1.  What were my writing/creative goals for this year?

Just listing out my goals from this past year is helpful! I was surprised to find that I had actually forgotten about a couple of goals I had put on my list back at the start of the year, which is pretty telling. 

2. Which goals did I accomplish?

Listing all of my goals and then weighing them against what I actually achieved can help me determine if I am expecting too much of myself or not enough. Also, it can be incredibly motivating to see everything I've achieved in a year listed on paper! 

3. Which goals did I not accomplish?

Obviously, the forgotten goals made this list, but it's helpful to list those I remember, and those I consciously ignored, too. 

4. For all my goals, what did I expect to feel/attain from accomplishing each?

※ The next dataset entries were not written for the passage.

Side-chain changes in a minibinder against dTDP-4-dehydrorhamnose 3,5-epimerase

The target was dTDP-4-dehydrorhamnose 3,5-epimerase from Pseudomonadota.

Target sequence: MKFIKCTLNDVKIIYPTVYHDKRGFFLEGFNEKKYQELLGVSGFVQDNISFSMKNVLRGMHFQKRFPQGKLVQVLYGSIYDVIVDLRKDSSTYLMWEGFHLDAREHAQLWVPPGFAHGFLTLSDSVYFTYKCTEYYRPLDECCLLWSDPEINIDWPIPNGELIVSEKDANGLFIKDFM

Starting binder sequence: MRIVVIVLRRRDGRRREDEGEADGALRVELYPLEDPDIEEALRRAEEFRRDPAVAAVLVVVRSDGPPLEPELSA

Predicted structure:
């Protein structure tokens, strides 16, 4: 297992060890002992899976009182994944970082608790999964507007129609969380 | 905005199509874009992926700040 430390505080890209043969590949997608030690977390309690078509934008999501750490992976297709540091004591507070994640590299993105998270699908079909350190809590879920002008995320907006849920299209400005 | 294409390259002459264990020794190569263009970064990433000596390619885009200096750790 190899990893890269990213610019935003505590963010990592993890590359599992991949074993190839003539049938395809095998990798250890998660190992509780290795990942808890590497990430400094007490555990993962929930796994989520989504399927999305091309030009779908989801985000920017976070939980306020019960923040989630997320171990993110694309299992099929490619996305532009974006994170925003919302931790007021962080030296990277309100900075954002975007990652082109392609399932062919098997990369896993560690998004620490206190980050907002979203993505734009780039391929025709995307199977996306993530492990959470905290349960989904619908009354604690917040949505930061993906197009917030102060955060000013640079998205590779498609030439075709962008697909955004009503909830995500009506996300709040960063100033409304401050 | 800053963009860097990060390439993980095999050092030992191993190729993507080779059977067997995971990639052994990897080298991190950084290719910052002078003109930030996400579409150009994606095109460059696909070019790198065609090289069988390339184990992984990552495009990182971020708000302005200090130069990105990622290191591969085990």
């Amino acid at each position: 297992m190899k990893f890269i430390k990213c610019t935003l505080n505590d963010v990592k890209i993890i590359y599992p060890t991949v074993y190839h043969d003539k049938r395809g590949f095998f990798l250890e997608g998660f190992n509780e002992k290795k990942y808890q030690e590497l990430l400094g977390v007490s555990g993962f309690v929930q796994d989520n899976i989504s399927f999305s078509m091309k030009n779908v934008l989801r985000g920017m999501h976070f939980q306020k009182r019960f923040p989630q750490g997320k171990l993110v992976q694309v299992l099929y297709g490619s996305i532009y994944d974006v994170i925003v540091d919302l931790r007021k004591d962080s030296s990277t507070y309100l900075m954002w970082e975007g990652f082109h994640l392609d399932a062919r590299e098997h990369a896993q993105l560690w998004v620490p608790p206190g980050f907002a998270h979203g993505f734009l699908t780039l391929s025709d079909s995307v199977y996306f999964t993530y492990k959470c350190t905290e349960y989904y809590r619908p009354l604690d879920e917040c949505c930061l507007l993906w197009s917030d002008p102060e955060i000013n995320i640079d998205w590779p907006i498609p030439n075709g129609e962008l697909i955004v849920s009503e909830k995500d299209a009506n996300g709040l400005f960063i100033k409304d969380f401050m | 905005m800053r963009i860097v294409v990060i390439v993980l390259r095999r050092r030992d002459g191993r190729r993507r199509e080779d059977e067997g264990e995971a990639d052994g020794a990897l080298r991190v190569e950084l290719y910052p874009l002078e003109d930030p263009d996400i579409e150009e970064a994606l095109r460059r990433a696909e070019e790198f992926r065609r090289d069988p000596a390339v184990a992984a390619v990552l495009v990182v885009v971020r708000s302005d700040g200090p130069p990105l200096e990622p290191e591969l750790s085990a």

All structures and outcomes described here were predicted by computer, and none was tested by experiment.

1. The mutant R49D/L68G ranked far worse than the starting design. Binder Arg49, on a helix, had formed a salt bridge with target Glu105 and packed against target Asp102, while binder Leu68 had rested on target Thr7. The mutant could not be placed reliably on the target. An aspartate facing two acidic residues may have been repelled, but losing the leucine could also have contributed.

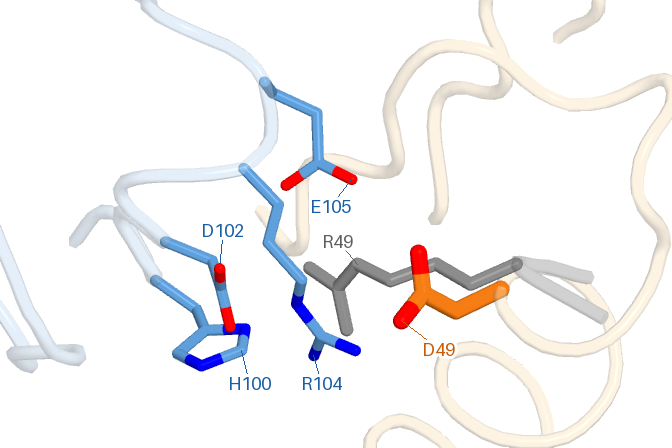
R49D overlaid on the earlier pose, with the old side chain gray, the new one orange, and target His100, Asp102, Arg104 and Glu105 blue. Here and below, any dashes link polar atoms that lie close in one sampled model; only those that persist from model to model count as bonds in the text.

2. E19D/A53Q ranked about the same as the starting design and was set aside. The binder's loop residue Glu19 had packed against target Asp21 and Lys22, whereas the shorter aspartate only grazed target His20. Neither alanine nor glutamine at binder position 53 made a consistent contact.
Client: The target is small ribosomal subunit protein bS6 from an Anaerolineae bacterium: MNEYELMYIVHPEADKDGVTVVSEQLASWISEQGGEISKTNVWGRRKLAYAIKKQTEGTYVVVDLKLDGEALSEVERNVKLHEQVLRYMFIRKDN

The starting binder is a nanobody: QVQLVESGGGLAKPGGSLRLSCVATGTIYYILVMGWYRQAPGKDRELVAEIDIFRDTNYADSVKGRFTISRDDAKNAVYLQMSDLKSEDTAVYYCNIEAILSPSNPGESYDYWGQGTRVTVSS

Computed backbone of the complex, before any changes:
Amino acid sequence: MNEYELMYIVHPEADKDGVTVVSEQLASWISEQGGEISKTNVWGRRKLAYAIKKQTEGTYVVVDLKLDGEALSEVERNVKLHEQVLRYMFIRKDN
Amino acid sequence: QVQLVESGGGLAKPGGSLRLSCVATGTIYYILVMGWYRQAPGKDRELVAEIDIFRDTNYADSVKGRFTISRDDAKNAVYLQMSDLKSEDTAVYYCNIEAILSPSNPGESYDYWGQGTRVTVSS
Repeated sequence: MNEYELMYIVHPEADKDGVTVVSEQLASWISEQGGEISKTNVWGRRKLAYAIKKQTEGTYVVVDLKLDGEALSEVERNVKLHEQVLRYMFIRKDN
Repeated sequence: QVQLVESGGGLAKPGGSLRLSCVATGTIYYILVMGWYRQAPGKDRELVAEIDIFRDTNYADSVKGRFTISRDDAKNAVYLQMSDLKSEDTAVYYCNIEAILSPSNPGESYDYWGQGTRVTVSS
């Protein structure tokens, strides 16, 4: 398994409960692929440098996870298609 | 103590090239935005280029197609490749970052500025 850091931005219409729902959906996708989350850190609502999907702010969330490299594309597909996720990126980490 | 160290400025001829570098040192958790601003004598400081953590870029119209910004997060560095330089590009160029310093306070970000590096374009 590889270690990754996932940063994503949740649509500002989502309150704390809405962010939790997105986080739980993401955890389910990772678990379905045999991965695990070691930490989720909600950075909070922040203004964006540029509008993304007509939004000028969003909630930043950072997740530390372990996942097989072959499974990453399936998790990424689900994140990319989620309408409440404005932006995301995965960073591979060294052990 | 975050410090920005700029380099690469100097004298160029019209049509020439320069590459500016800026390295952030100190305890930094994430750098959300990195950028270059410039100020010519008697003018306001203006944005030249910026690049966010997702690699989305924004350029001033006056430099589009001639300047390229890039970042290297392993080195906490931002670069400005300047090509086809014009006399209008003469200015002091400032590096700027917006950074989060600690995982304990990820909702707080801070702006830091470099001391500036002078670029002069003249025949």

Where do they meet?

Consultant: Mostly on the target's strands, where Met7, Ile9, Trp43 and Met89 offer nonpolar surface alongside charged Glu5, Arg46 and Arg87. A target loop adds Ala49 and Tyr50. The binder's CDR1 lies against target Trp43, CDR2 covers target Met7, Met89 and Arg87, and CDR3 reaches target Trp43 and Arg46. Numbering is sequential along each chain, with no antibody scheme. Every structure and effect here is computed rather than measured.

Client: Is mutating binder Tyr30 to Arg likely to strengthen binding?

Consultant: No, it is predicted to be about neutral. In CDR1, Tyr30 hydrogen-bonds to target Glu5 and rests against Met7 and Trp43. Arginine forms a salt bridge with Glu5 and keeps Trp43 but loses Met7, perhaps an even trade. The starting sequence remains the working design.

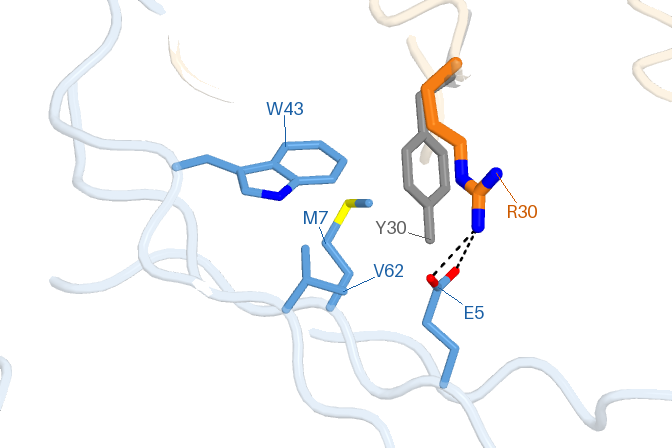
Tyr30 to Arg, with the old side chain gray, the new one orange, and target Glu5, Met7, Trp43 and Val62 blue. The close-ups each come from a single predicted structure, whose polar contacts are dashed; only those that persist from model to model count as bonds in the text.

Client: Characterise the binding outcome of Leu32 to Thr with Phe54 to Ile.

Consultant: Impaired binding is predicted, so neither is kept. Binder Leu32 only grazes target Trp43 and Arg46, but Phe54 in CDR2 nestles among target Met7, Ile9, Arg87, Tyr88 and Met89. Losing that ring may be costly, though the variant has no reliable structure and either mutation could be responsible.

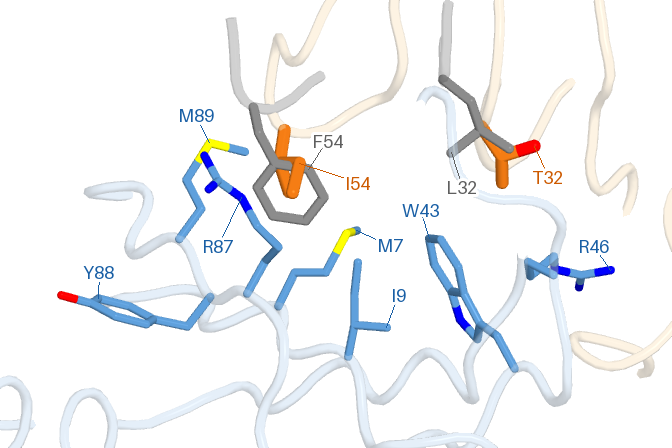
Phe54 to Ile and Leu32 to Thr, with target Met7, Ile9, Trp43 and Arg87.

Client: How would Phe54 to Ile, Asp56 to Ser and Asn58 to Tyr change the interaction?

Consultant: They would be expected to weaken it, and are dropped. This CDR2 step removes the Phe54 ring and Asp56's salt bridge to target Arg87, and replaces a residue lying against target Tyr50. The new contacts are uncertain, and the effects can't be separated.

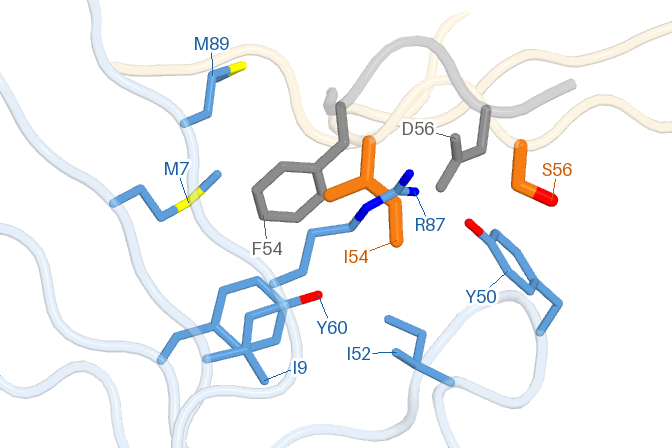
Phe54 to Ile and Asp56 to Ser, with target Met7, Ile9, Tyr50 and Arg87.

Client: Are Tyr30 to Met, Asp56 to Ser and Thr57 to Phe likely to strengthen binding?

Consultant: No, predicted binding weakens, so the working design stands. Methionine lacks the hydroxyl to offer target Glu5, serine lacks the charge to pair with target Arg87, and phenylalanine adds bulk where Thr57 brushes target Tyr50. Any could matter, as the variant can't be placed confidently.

This is such an important question because sometimes what we think we are getting when we accomplish something is not necessarily the payout we receive. Identifying the true motivation behind each goal helps to make setting new goals more realistic and gratifying.

5. What level of joy/value did I experience for each goal I attained? (assign a number or grade system to this, i.e. 1-10 or A-F)

Here's the meaty bit about doing this assessment. Looking at the things I did this year that sparked joy can be incredibly insightful for understanding the reason for setting the goal in the first place! I'm always surprised at what makes me excited to accomplish and what simply didn't have the payoff I expected.

6. What level of disappointment/penalty did I get for each goal I did not attain? (assign a number or grade)

The goals that make me really bummed to not meet are certainly those I want to explore and perhaps add to my list for next year. The ones I forgot I'd made... well, those can probably go away. 

7. Was there any amount of time/tactic I used for the goals I reached, that I did not use for the goals I did not reach? Alternatively, was there a variance in the level of joy and the time spent?

Some goals that brought me the most joy required a smaller-than-expected investment of time. And others required a significant amount of time. Knowing the work vs. value quotient for my achievements is very useful data! Some goals I didn't achieve because they were simply too amorphous - a reminder that structure in goal making, and in story writing, is imperative for success! Likewise, some goals I didn't achieve but invested a lot of time and effort came with a higher level of disappointment. 

Whether you triumphed in NaNoWriMo or are in the middle of your 3rd revision, I invite you to assess your writing and creative journey this past year, celebrate your victories, and gracefully acknowledge the unfinished, to set an intentional strategy for 2024.